3. Case study results
A case study comparing Doppler spectra and Ze from the 22nd January 2022 collected during TRIPEx-pol campaign (von Terzi et al. 2022) reveals a generally good agreement between observations and the reconstruction from the retrieved (micro-) physical properties. A closer look identifies areas of small discrepancies: the Doppler spectra shown Fig. 1 show a slight underestimation of the main peak (slightly too small sZe at ranges larger than approx. 3000m). While the increase of spectral width at approx. 3000m is captured by the retrieval, the second mode observed at heights between 2000m and 3000m is not represented correctly. The underlying representation of the PSD as a gamma distribution is not able to produce a second mode. A similarly good agreement can be seen when comparing several hours (shown in Fig. 2) of Ze observations and reconstructions.
4. Future perspectives and goals
While the agreement between observations and the reconstructions is strikingly similar, the retrieval of particle properties from radar Doppler spectra is ill-posed and the retrieved properties might not be correct even though their forward simulations look promising. Therefore, the retrieval needs to be validated with e.g. in-situ measurements. Such observations are not available for the TRIPEx-pol campaign.

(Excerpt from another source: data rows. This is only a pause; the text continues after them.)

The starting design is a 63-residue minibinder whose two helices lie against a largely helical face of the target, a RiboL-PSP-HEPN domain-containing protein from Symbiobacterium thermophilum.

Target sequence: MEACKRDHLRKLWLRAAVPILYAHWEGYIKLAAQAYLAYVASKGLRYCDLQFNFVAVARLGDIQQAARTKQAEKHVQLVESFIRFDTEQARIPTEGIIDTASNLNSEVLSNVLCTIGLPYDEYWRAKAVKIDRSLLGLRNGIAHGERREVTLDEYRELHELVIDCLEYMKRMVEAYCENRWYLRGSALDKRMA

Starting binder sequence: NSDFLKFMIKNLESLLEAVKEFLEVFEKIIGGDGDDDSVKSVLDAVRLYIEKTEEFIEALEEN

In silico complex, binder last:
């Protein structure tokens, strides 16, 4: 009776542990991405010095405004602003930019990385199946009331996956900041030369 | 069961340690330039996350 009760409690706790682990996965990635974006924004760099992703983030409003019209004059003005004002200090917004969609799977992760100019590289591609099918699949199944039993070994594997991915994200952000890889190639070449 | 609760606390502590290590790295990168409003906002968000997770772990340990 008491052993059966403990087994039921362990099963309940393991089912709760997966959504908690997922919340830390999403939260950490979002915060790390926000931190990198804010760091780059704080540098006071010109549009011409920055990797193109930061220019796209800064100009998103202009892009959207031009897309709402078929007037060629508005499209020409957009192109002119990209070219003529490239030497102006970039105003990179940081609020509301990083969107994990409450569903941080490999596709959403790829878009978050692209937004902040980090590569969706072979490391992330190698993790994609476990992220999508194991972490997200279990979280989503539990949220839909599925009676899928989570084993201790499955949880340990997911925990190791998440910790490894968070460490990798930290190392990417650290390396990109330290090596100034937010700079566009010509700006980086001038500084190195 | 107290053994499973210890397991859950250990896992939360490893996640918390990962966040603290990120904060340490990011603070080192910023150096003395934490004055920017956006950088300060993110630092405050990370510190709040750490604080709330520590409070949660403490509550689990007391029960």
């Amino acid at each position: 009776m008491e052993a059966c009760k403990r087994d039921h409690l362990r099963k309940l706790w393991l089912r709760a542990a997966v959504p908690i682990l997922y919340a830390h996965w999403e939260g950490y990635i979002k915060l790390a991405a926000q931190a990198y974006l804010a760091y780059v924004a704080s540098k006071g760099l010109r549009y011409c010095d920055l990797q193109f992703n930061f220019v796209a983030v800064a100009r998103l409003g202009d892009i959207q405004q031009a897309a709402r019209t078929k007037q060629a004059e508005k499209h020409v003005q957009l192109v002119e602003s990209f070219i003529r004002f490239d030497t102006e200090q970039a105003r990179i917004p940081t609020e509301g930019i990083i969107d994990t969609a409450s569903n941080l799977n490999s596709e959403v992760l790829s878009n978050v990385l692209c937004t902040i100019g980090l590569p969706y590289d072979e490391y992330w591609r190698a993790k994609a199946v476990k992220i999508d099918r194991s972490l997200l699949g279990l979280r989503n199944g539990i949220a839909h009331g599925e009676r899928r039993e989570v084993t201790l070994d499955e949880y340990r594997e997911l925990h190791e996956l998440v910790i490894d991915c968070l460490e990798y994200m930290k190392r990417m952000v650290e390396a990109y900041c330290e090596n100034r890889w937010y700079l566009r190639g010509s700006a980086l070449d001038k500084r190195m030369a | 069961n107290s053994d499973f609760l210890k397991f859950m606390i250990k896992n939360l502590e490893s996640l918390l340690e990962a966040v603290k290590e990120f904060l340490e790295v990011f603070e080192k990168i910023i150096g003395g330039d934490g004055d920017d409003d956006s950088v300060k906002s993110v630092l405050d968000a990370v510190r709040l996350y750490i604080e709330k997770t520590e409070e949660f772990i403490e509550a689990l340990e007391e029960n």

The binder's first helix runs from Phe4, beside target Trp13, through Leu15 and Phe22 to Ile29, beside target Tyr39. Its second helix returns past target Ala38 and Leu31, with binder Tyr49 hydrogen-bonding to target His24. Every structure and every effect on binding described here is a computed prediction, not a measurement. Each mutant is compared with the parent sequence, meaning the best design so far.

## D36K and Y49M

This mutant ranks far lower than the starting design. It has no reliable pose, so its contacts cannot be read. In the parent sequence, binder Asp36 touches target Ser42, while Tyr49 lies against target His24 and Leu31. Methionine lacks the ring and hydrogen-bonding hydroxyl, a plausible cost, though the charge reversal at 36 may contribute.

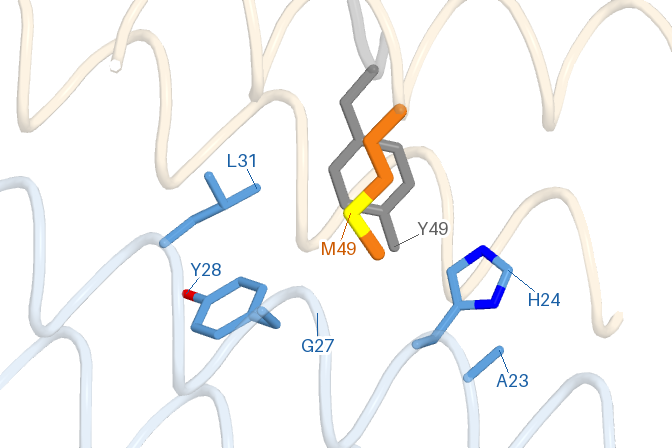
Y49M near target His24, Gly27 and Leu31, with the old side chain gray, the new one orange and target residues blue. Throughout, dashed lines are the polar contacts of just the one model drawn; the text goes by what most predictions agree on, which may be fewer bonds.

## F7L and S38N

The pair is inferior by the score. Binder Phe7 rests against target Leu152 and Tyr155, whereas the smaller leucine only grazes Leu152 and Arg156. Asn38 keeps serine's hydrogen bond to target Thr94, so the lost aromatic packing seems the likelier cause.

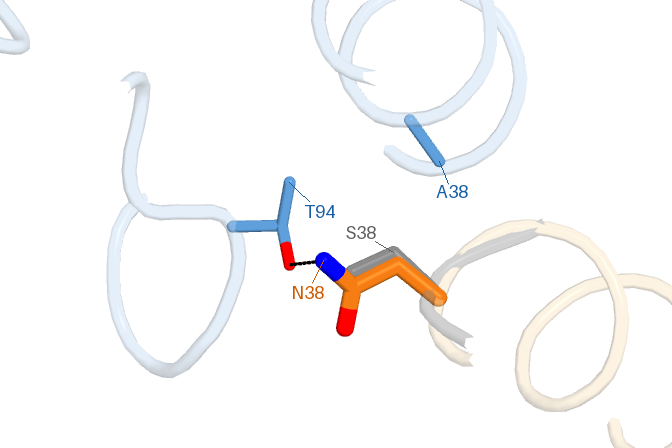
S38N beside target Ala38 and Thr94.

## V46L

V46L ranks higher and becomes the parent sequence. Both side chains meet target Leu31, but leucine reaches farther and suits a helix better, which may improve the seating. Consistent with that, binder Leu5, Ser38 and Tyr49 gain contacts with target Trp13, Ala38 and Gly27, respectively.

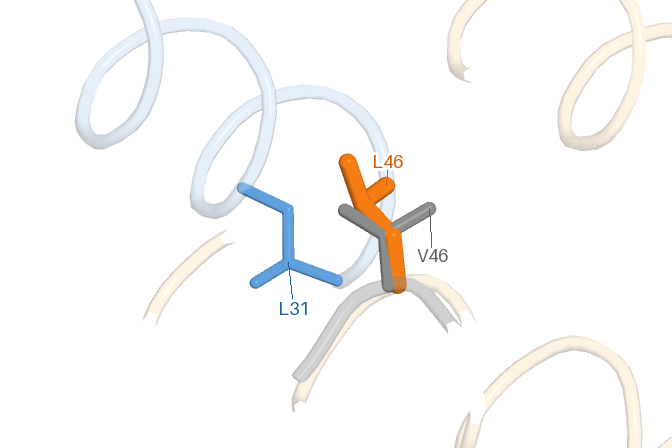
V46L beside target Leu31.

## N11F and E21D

We are currently looking into data collected during the BAECC campaign (Petäjä et al. 2016), which provides triple-frequency Doppler spectra alongside in-situ observations of ice particles close to the ground. Further, in a next step, the added value a third frequency provides for retrieving particle properties will be tested. Also, the best combinations of two frequencies (e.g. X-,W-band vs. Ka-,W-band vs. X-, Ka-Band) will be tested to provide a recommendation of dual-frequency setups if only two frequencies are feasible. In the far future, the possibility to move from a fixed description of the PSD (i.e. through assuming a gamma distribution) towards a binned PSD might be explored, to improve the retrieval in cases of multi-modal spectra.
References:
- Billault-Roux, A. C., Ghiggi, G., Jaffeux, L., Martini, A., Viltard, N., and A. Berne, 2023: Dual-frequency spectral radar retrieval of snowfall microphysics: a physics-driven deep-learning approach. Atmospheric Measurement Techniques, 16(4), 911-940.
- Garrett, T. J., Fallgatter, C., Shkurko, K., and D. Howlett, 2012: Fallspeed measurement and high-resolution multi-angle photography of hydrometeors in freefall. Atmospheric Measurement Techniques Discussions, 5(4), 4827-4850.

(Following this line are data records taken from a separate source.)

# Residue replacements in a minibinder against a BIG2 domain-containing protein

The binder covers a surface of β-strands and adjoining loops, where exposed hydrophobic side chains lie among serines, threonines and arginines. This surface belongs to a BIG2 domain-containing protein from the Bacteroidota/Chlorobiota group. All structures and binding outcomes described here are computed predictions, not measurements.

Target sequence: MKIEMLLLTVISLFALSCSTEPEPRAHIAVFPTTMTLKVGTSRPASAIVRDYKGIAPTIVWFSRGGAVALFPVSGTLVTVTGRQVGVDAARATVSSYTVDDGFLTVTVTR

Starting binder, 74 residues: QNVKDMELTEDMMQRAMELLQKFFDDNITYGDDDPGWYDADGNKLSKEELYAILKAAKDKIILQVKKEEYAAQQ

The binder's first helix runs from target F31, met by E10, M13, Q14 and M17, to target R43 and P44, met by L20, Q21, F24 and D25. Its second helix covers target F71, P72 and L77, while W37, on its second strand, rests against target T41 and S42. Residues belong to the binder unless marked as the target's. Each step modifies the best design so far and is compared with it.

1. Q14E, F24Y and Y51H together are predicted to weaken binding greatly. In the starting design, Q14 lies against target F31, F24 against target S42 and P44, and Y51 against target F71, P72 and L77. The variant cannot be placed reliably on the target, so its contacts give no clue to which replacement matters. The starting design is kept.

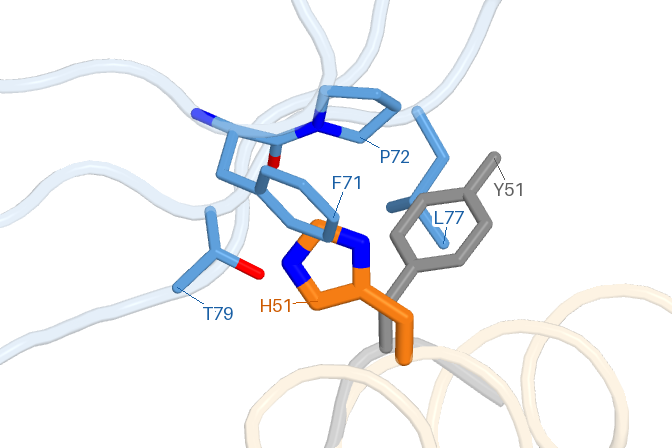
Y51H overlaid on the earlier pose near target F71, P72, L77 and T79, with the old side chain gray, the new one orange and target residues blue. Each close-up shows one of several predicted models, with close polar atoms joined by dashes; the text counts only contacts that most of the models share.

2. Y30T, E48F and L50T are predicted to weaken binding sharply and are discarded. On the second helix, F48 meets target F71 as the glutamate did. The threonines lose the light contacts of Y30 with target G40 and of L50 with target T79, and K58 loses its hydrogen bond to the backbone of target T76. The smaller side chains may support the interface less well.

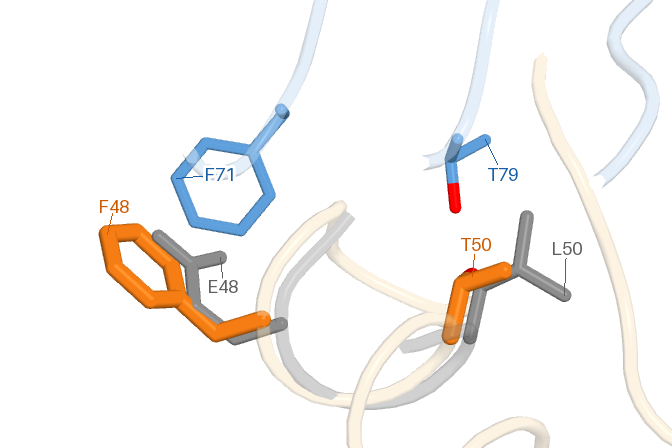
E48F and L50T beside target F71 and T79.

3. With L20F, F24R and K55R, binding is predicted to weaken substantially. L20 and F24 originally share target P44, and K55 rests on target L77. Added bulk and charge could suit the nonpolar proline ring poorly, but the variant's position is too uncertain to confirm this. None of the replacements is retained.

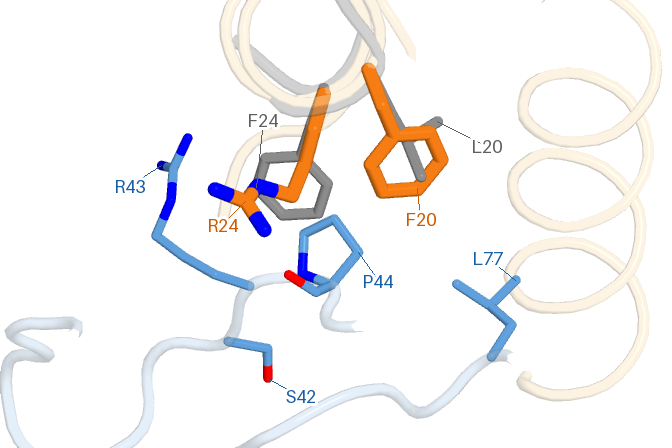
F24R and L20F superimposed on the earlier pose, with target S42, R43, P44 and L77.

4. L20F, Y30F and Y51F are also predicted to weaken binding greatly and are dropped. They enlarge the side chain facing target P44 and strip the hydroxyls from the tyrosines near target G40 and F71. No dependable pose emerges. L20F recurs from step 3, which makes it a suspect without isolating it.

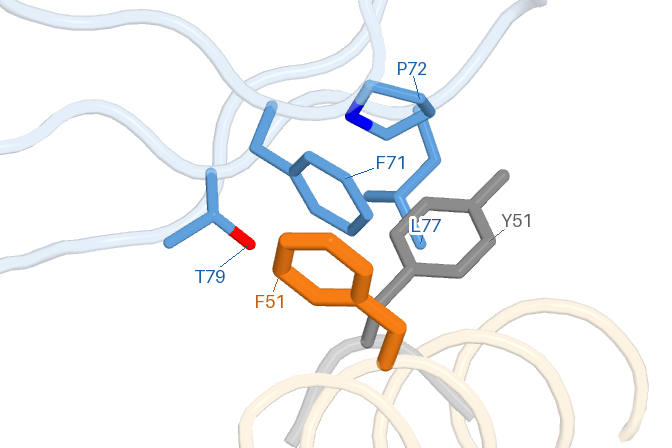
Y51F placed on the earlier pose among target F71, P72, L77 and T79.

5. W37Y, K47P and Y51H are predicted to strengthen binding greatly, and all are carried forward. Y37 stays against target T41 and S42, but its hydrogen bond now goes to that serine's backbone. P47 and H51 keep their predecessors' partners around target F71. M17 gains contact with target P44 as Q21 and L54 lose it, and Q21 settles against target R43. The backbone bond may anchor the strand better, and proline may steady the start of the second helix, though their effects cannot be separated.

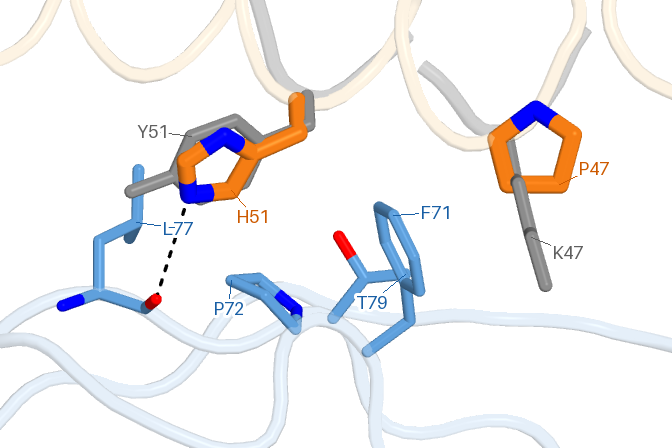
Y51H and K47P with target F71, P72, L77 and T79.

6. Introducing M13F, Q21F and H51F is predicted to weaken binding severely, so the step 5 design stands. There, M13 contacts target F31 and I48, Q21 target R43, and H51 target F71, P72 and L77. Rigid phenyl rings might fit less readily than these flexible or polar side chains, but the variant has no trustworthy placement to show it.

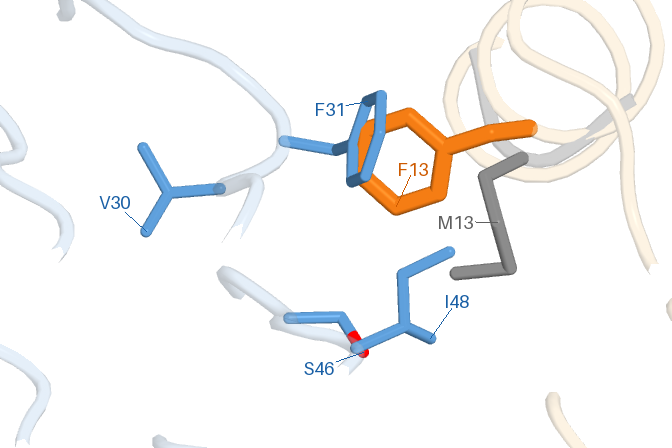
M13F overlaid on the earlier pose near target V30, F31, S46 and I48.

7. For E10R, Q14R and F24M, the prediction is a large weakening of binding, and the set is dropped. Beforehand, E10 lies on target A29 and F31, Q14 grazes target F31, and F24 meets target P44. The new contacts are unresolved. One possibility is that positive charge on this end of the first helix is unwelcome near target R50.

- Hogan, R. J., Honeyager, R., Tyynelä, J., and S. Kneifel, 2017: Calculating the millimetre-wave scattering phase function of snowflakes using the self-similar Rayleigh–Gans Approximation. Quarterly Journal of the Royal Meteorological Society, 143(703), 834-844.

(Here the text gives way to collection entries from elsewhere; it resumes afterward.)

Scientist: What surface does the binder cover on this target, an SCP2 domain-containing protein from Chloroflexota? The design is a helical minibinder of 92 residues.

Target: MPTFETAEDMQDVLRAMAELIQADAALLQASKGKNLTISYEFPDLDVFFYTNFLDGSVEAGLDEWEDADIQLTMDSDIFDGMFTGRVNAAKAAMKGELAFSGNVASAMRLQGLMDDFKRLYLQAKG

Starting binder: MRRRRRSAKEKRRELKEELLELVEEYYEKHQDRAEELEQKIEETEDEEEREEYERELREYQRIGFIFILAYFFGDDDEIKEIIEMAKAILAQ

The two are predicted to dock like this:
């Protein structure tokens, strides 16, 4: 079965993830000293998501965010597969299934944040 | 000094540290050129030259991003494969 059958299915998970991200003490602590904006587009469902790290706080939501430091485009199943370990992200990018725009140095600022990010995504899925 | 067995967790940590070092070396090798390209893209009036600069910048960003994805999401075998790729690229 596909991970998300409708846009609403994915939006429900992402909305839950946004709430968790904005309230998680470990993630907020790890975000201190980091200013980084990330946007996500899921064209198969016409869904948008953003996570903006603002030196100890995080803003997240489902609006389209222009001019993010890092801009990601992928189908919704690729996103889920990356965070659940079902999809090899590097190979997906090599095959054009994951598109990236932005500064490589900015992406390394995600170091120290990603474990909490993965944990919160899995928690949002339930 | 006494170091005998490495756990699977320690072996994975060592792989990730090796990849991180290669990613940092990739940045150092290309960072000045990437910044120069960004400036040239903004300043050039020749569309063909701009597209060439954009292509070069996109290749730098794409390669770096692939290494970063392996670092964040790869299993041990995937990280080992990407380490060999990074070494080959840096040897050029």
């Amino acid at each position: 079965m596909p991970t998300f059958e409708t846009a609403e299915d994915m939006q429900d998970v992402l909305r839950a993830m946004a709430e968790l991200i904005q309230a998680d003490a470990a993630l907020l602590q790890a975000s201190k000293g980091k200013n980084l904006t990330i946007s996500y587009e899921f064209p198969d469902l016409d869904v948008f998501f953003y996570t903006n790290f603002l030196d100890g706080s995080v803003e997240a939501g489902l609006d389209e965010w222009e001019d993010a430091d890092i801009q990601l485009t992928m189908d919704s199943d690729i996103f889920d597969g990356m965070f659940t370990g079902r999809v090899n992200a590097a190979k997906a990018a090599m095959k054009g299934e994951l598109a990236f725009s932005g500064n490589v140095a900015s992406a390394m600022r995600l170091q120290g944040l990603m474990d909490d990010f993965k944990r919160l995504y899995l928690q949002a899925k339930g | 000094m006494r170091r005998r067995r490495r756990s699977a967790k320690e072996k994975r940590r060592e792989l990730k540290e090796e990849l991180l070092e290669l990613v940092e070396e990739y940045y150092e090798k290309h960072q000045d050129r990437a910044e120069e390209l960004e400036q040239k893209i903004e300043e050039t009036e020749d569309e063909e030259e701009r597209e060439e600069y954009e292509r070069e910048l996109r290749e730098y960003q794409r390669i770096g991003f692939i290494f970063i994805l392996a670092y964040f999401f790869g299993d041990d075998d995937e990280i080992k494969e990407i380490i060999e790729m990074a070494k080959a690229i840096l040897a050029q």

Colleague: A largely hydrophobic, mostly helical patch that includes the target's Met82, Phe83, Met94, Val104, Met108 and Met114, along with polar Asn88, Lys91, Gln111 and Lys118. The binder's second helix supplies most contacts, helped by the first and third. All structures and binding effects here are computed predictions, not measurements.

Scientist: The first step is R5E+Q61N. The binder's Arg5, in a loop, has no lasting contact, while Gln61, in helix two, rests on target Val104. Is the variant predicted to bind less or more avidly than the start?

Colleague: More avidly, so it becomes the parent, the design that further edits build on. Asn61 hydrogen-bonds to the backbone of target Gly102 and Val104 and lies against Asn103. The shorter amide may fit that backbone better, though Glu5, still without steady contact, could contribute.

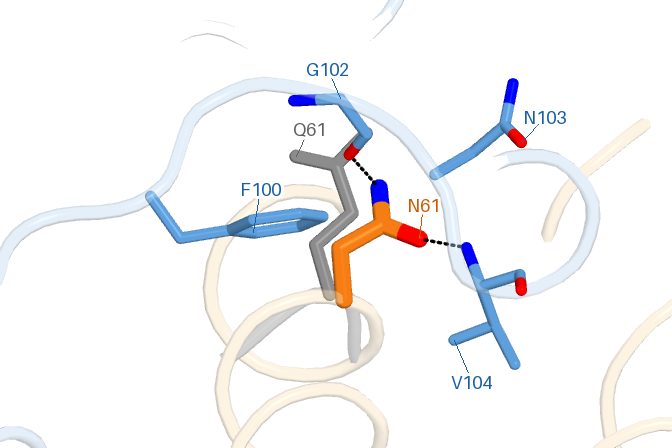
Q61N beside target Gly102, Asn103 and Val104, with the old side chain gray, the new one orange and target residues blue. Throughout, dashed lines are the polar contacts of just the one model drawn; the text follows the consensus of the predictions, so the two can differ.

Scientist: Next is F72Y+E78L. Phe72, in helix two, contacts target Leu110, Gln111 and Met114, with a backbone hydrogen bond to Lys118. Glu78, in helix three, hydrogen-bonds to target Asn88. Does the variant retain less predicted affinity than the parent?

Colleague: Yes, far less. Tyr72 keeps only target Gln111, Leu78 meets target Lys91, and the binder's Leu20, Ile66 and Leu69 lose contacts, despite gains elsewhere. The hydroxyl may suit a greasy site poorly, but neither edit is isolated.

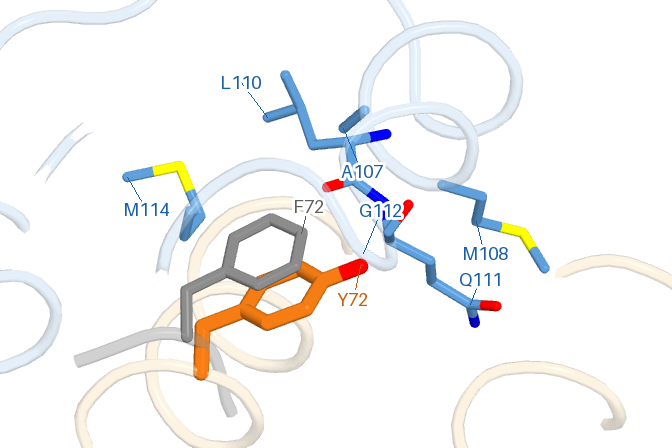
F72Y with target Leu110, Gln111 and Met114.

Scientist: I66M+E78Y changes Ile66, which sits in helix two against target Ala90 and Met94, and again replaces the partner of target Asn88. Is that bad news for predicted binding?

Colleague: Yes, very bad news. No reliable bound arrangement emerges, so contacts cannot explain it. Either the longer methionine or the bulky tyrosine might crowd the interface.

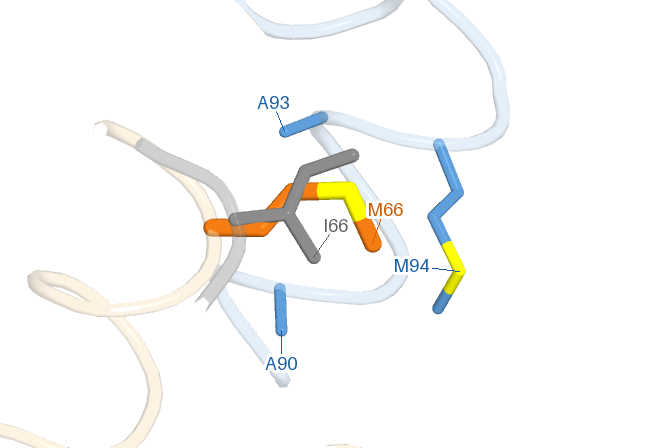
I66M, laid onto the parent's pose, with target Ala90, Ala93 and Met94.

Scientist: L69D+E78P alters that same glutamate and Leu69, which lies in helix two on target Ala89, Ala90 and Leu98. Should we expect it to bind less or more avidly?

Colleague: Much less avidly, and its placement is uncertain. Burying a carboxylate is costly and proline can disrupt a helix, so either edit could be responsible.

- Petäjä, T., O’Connor, E. J., Moisseev, D., Sinclair, V. A., Manninen, A. J., Väänänen, R., Lerber, A. v., Thornton, J. A., Nicoll, K., Petersen, W., Chandrasekar, V., Smith, J. N., Winkler, P. M., Krüger, O., Hakola, H., Timonen, H., Brus, D., Laurila, T., Asmi, E., Riekkola, M.-L., Mon, L., Massoli, P., Engelmann, R., Komppula, M., Wang, J., Kuang, C., Bäck, J., Virtanen, A., Levula, J., Ritsche, M., and N. Hickmon, 2016: BAECC: A field campaign to elucidate the impact of biogenic aerosols on clouds and climate. Bulletin of the American Meteorological Society, 97(10), 1909-1928.
- Von Terzi, L., Dias Neto, J., Ori, D., Myagkov, A., and S. Kneifel, 2022: Ice microphysical processes in the dendritic growth layer: a statistical analysis combining multi-frequency and polarimetric Doppler cloud radar observations. Atmospheric Chemistry and Physics, 22(17), 11795-11821.